Aside from all that, what today’s experience got me thinking was that aside from how we get our meat products, we tear the earth apart in so many other ways. We cut down its forests, destroying the habitat of the animals we don’t eat. We pollute the seas and the earth with plastics, lead, and coal. We destroy the ozone with the by-products of modern life. The theme for the 2013 World Environment Day was “Think. Eat. Save.” Basically, the world wastes 3.3 billion tons of food each year, food that is produced, but not consumed. How many slayings go into just the waste of food? How much coal, water? How many trees are cut down, how much CO2 and Methane are produced, just by the waste? I don’t think we think about it enough. It stands to reason then, that we treat each other equally badly because we have become so removed from our humanity, our humaneness; the living breathing planet we inhabit, and the deepest essence of ourselves in relation to the world that is often just a distant concept.

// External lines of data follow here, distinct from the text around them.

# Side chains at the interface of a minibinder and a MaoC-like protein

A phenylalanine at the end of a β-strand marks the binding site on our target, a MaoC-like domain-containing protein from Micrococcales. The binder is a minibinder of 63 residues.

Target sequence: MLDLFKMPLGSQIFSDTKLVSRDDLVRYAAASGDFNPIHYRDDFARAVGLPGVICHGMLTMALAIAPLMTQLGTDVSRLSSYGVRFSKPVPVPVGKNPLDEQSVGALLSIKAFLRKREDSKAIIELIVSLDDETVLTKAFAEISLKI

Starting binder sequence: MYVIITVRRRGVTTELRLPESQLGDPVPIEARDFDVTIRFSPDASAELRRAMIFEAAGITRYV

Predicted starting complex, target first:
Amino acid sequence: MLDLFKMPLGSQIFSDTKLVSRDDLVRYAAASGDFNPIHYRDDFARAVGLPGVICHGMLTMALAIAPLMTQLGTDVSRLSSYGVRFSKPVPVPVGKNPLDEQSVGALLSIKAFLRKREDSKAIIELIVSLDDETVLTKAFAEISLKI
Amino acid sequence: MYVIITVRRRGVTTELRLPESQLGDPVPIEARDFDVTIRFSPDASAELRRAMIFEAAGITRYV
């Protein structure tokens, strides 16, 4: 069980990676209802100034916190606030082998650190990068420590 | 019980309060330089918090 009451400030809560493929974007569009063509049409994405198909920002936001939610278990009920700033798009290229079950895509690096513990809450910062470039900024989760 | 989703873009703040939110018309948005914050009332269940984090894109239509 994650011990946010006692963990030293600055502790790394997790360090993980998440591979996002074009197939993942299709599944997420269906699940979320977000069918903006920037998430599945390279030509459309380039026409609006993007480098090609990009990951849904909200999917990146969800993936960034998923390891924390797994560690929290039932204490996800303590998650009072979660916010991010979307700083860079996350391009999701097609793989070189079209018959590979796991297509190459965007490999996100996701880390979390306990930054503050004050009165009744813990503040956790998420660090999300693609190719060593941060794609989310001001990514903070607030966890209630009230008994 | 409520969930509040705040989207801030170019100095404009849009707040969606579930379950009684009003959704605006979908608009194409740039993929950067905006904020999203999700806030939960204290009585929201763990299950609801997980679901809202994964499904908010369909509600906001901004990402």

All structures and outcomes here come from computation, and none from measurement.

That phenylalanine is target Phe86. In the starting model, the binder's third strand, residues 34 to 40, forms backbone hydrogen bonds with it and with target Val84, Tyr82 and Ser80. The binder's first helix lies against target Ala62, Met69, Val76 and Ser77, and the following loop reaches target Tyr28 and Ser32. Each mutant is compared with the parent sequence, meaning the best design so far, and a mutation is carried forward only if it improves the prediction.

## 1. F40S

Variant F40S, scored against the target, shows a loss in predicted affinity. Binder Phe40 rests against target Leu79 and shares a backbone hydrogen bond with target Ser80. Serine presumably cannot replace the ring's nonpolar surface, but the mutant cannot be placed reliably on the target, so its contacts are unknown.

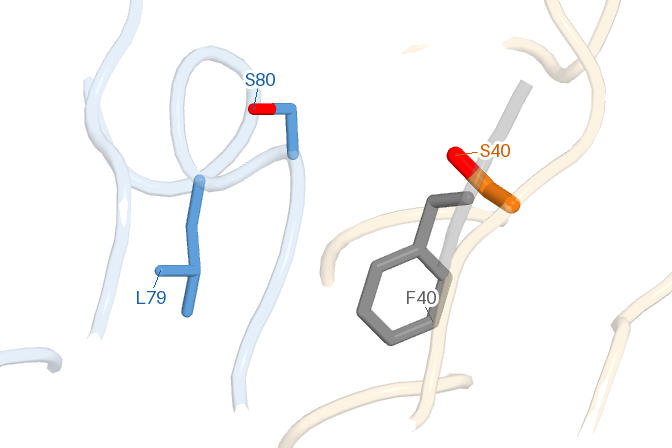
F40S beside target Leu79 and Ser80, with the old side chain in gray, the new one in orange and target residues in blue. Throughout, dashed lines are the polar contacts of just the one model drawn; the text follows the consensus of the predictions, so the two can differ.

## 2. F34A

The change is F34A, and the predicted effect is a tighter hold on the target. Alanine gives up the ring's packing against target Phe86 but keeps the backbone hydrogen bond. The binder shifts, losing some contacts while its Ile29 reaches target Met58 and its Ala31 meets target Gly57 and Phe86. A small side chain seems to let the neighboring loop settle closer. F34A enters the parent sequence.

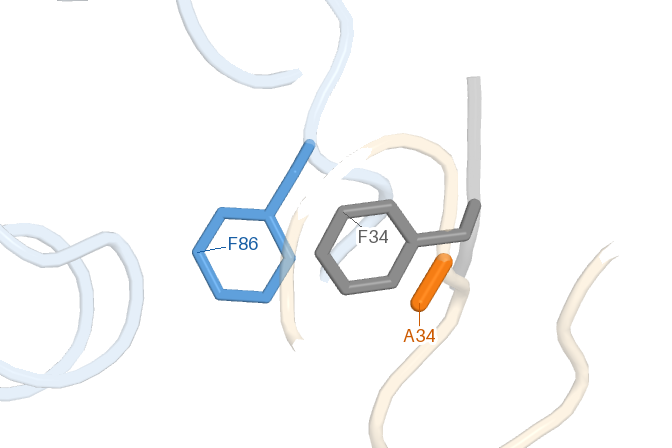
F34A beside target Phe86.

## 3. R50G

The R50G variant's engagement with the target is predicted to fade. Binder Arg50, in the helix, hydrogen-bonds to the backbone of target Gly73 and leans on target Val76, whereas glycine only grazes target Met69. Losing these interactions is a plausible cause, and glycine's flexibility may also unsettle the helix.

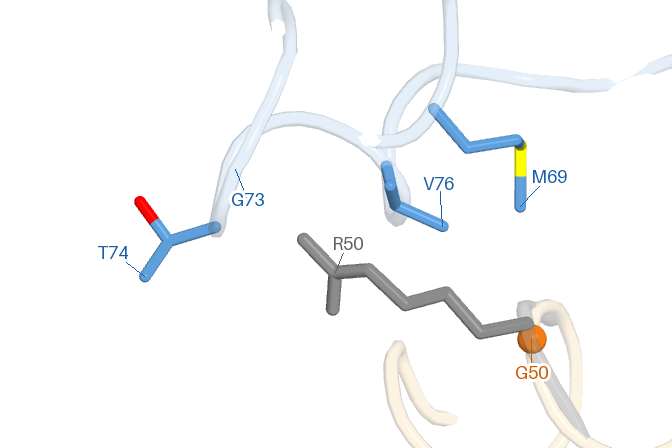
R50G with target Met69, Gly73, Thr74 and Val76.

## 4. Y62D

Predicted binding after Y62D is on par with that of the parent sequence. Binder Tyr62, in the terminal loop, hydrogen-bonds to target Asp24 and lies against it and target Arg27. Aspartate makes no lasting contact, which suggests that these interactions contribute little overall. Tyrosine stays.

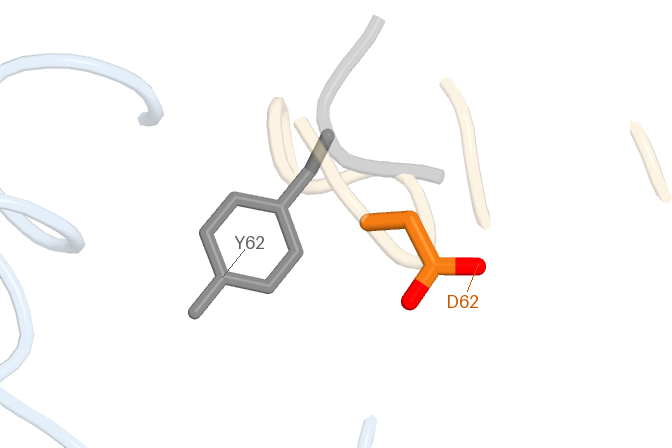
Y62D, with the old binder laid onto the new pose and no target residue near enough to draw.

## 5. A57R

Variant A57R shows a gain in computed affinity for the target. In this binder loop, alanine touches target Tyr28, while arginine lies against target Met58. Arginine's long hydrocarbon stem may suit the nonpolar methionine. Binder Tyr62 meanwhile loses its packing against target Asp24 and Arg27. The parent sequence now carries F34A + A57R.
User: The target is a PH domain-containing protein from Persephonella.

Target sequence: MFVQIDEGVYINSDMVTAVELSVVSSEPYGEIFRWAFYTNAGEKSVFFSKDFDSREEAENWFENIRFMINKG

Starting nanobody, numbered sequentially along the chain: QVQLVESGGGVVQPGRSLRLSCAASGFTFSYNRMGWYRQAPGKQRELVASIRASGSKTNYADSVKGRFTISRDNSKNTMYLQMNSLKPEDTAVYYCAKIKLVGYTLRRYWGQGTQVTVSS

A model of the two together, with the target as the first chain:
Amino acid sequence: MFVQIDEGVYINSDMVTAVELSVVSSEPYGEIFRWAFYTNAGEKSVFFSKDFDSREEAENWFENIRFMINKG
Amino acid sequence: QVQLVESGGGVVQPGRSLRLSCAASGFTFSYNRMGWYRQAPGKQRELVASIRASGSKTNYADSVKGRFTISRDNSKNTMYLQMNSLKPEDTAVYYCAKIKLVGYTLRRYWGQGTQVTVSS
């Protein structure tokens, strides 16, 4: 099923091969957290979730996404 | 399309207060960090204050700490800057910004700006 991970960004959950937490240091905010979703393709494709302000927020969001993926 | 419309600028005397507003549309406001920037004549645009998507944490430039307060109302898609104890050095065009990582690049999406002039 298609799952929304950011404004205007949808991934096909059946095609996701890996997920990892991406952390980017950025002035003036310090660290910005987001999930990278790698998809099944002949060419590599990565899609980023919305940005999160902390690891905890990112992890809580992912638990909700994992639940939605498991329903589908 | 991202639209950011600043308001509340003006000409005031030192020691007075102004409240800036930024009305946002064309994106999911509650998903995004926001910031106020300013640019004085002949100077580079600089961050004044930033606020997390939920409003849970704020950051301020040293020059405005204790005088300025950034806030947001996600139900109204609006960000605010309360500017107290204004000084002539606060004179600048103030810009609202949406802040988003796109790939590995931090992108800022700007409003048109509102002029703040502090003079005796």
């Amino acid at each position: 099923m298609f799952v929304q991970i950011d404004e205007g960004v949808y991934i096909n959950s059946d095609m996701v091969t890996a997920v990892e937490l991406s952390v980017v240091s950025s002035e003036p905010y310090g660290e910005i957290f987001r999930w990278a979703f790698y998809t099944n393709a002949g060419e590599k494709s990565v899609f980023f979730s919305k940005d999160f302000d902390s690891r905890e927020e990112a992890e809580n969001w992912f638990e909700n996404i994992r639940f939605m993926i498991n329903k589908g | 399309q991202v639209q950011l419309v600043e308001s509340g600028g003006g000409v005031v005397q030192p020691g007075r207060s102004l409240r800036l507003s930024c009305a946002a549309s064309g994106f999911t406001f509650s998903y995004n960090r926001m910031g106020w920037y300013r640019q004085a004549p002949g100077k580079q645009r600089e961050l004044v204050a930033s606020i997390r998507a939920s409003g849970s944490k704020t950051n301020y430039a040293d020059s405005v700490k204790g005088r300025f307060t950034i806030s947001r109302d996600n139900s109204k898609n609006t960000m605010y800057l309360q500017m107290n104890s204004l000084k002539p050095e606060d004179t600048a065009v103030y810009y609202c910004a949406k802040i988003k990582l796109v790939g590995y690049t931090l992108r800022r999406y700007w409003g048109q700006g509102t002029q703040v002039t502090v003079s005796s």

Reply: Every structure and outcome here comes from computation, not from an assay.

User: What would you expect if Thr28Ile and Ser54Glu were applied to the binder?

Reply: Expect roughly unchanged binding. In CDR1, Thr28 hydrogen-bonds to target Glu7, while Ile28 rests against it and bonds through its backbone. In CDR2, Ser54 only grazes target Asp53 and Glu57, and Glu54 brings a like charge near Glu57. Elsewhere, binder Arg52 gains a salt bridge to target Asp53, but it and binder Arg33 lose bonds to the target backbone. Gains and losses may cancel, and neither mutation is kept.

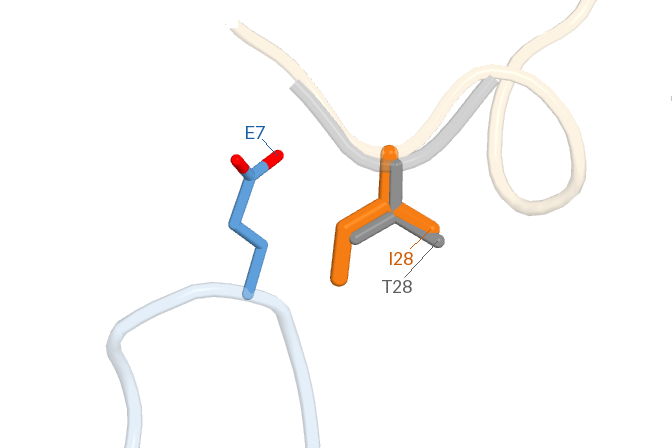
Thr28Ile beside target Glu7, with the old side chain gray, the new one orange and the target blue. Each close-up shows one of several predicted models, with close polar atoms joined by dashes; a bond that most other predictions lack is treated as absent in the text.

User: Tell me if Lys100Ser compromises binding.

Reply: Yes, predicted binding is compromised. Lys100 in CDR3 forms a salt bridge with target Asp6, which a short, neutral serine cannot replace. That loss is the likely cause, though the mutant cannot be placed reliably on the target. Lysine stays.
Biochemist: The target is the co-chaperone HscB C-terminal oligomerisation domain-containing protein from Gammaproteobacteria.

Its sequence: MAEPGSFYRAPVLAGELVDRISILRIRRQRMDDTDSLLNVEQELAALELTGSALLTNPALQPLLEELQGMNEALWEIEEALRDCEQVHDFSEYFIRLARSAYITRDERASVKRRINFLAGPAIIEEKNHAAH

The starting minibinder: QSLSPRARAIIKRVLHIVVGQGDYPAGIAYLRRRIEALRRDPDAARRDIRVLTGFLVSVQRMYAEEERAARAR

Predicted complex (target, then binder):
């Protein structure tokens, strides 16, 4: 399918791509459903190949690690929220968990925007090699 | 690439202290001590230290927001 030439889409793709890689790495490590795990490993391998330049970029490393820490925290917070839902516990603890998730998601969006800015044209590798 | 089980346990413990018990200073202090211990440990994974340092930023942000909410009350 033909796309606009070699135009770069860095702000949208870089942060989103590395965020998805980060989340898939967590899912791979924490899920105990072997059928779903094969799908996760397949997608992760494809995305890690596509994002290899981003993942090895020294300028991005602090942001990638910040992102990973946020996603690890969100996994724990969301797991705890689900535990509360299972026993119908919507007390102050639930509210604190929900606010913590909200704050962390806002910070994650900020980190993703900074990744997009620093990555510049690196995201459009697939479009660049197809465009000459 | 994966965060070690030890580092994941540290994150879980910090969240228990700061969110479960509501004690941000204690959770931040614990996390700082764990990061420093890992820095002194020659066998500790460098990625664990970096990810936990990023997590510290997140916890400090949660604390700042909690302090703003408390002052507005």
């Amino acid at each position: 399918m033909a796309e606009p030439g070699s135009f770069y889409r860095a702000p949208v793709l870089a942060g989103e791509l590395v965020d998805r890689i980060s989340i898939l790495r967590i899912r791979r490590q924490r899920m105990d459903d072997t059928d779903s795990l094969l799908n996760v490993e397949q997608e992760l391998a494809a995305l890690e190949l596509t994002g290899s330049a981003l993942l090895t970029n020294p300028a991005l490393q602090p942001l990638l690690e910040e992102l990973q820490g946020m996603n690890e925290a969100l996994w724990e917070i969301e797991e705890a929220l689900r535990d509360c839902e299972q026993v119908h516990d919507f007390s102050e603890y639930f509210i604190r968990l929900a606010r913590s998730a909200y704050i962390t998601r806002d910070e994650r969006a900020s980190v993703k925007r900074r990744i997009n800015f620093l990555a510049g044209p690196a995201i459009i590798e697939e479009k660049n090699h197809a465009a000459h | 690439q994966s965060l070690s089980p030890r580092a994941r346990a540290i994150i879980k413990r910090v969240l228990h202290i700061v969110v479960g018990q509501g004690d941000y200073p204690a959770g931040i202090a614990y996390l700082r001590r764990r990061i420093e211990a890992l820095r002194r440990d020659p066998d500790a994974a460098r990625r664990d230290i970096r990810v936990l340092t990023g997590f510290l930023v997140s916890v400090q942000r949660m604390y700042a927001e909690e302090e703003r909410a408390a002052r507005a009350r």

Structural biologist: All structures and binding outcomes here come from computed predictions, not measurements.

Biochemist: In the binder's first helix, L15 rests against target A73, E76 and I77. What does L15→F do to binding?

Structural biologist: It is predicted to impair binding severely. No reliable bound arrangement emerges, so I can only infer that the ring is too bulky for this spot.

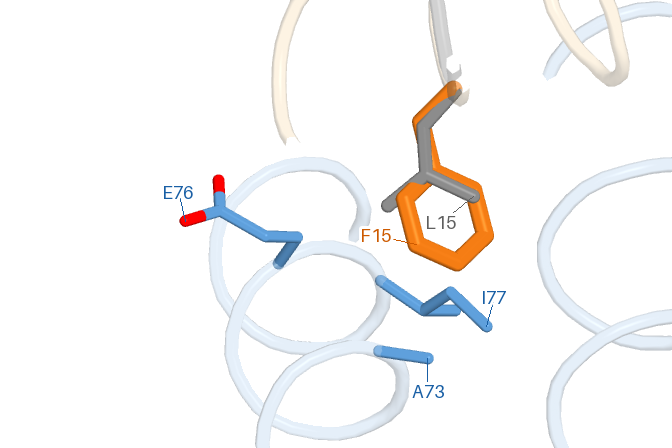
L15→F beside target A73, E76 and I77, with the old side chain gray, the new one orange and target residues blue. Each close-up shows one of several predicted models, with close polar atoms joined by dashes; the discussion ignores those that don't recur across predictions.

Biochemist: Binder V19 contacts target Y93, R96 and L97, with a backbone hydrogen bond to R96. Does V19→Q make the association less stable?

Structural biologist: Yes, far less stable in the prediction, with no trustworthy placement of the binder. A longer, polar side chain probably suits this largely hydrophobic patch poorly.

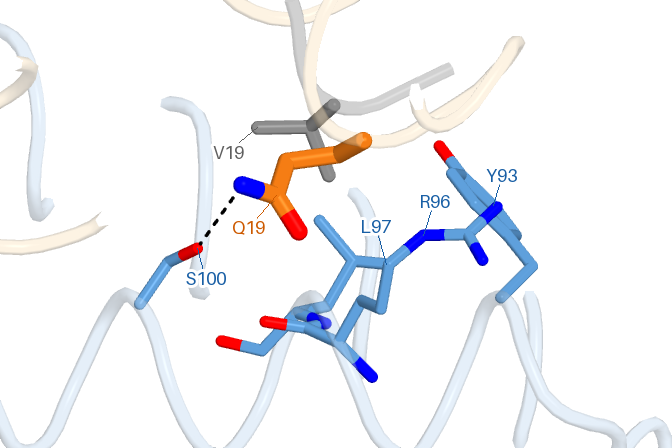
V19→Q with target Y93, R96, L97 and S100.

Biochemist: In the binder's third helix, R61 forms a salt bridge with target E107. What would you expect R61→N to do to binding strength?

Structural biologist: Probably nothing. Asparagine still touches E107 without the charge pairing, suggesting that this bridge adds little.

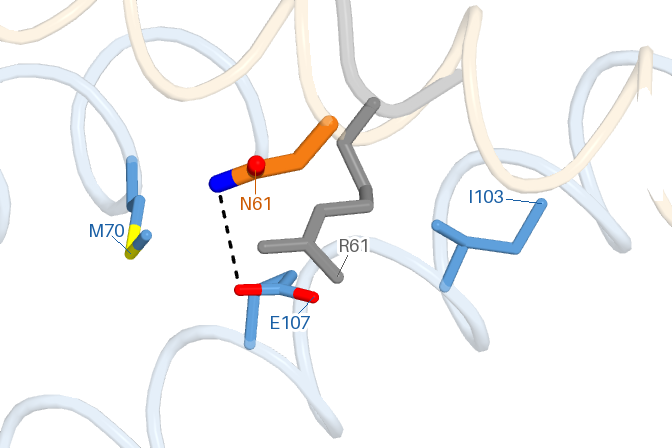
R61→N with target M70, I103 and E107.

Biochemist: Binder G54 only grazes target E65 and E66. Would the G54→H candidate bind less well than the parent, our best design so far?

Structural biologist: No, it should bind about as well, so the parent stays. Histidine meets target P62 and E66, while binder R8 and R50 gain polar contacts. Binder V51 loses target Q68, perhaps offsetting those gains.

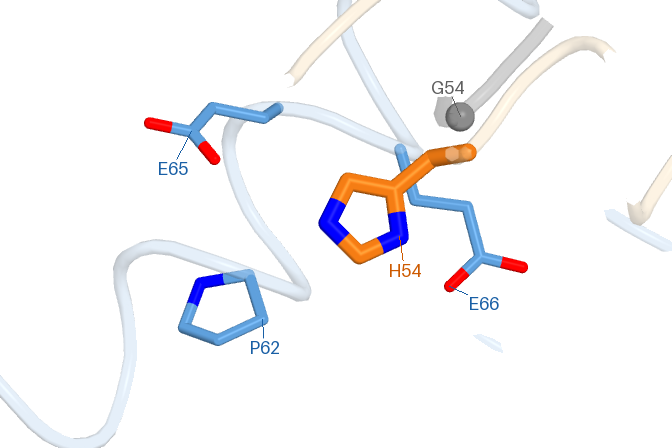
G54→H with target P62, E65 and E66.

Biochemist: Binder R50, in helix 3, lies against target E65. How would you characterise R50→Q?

Literally, like the squealing pig that we castrate, the earth and so many of its beings; human, animal and plant; is crying, dying, traumatically, and we just carry on. So, as a fully engaged person of this time I have decided to look at what I consume in every sense of the word. Because, and this is the real truth – we only have this earth, these animals, these plants, these seas, mountains, forests and deserts, this atmosphere, this life, as long as acknowledge that it is the only one. Planet earth, and how we treat her and that live on her, is not a concept, it is our life, and the lives, or deaths, of our future generations. What will you do?